Neredeyse son on sendir en çok duyulan kelime çifti anda olmak veya anda kalmak. Ancak her ne kadar cümle içinde kullanılsa da ağızda sakız olmaktan öteye bir anlamı yok gibiydi benim için. Koçluk ve farkındalık kavramlarına benzer şekilde cümle içerisinde kullanılsa da anlam olarak bana göre içi boşaltılmış ve çiğnenmişti sanki. 98 de transandantal meditasyon (TM) yapmaya başladığımda hayatıma giren ve pek çok kez de deneyimlediğim bir haldir anda olmak.
Pandemiyle birlikte bu kelime grubunun gerçek manasını da yavaş yavaş kavramaya başladığımıza dair ümidim var. Yarının kaygısını düşünmeden hareket etmek ve sadece bugünü yaşayabilmek.

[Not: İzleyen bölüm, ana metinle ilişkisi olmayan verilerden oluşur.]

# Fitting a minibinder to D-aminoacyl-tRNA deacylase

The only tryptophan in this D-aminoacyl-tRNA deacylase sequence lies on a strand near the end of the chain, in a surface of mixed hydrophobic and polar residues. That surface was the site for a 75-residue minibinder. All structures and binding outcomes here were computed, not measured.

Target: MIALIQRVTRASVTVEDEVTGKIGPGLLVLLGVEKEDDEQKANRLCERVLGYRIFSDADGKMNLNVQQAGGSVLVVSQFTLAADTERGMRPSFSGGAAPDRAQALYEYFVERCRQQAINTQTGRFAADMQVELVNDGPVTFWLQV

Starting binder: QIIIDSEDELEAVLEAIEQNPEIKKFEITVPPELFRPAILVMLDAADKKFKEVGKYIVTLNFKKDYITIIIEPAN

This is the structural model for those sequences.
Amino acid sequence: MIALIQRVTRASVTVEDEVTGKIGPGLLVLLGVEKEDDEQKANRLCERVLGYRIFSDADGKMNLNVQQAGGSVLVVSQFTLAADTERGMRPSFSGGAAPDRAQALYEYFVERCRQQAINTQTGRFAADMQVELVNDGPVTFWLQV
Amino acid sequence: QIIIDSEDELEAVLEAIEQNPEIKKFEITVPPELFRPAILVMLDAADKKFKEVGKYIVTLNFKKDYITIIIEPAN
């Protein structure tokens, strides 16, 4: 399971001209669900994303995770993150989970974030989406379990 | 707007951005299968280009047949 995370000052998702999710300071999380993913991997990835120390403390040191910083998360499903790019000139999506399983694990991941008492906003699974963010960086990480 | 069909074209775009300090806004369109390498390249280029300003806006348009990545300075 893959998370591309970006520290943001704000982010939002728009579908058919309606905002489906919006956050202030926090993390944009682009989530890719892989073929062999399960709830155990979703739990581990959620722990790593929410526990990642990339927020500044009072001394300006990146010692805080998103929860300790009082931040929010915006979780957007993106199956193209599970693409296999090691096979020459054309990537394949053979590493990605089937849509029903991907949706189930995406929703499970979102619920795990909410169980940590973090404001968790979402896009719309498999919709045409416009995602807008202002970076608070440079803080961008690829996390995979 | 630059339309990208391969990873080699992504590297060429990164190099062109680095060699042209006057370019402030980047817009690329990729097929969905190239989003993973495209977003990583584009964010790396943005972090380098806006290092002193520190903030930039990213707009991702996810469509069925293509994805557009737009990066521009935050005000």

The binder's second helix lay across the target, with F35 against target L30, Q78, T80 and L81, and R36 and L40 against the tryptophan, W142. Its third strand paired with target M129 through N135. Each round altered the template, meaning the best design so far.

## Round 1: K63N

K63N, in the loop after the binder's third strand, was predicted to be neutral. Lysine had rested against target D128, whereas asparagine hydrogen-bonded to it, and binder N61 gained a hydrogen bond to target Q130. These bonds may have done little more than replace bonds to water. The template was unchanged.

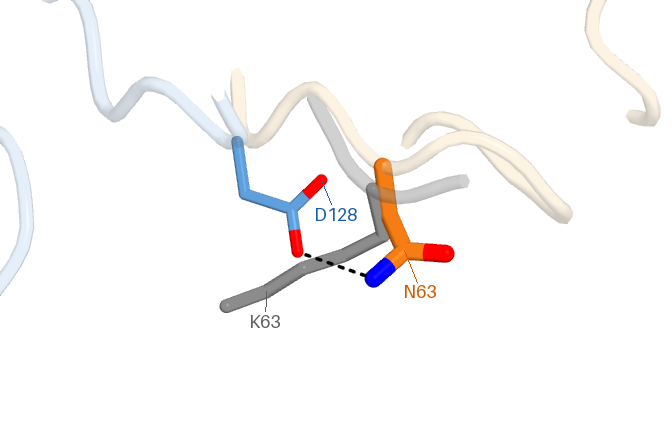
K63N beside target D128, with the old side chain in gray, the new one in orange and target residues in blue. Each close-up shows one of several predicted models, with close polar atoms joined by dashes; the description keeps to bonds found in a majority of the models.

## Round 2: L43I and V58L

An da olduğumuzda, yaptığınız iş her ne olursa olsun zamanın nasıl geçtiğini anlamayız. Aslında zaman diye bir şey olmadığını sadece şekil değiştirdiğini (gece-gündüz, sabah-akşam, erken-geç gibi) yorumlamamız gerekirken, bizler sanki her şeyi kaçırıyorum, hiçbir şeye yetişemiyorum telaşesine kapılırız. Aslında zamanı içinde bulunduğumuz bir su gibi düşünürsek aynı bir zaman okyanusunda yüzer gibiyizdir. Evet, zaman geçer ancak bu sadece bizim algımızdadır. Sürekli devinim içinde olan doğa ve ona ayak uyduran bedenlerimiz bize zaman geçiyor ve yaşlanıyoruz oyunu da oynar. Doğa ve insan, zamanla birlikte doğarız ve de ölürüz diye kodlarız. Bu zaman çizelgesine göre her şeyi algılar, sınıflar, gruplar hatta zamanın akıp gittiğini onu tutamadığımız, değerlendiremediğimiz, kullanamadığımız gibi alanlar yaratır, görür ve de tanımlarız.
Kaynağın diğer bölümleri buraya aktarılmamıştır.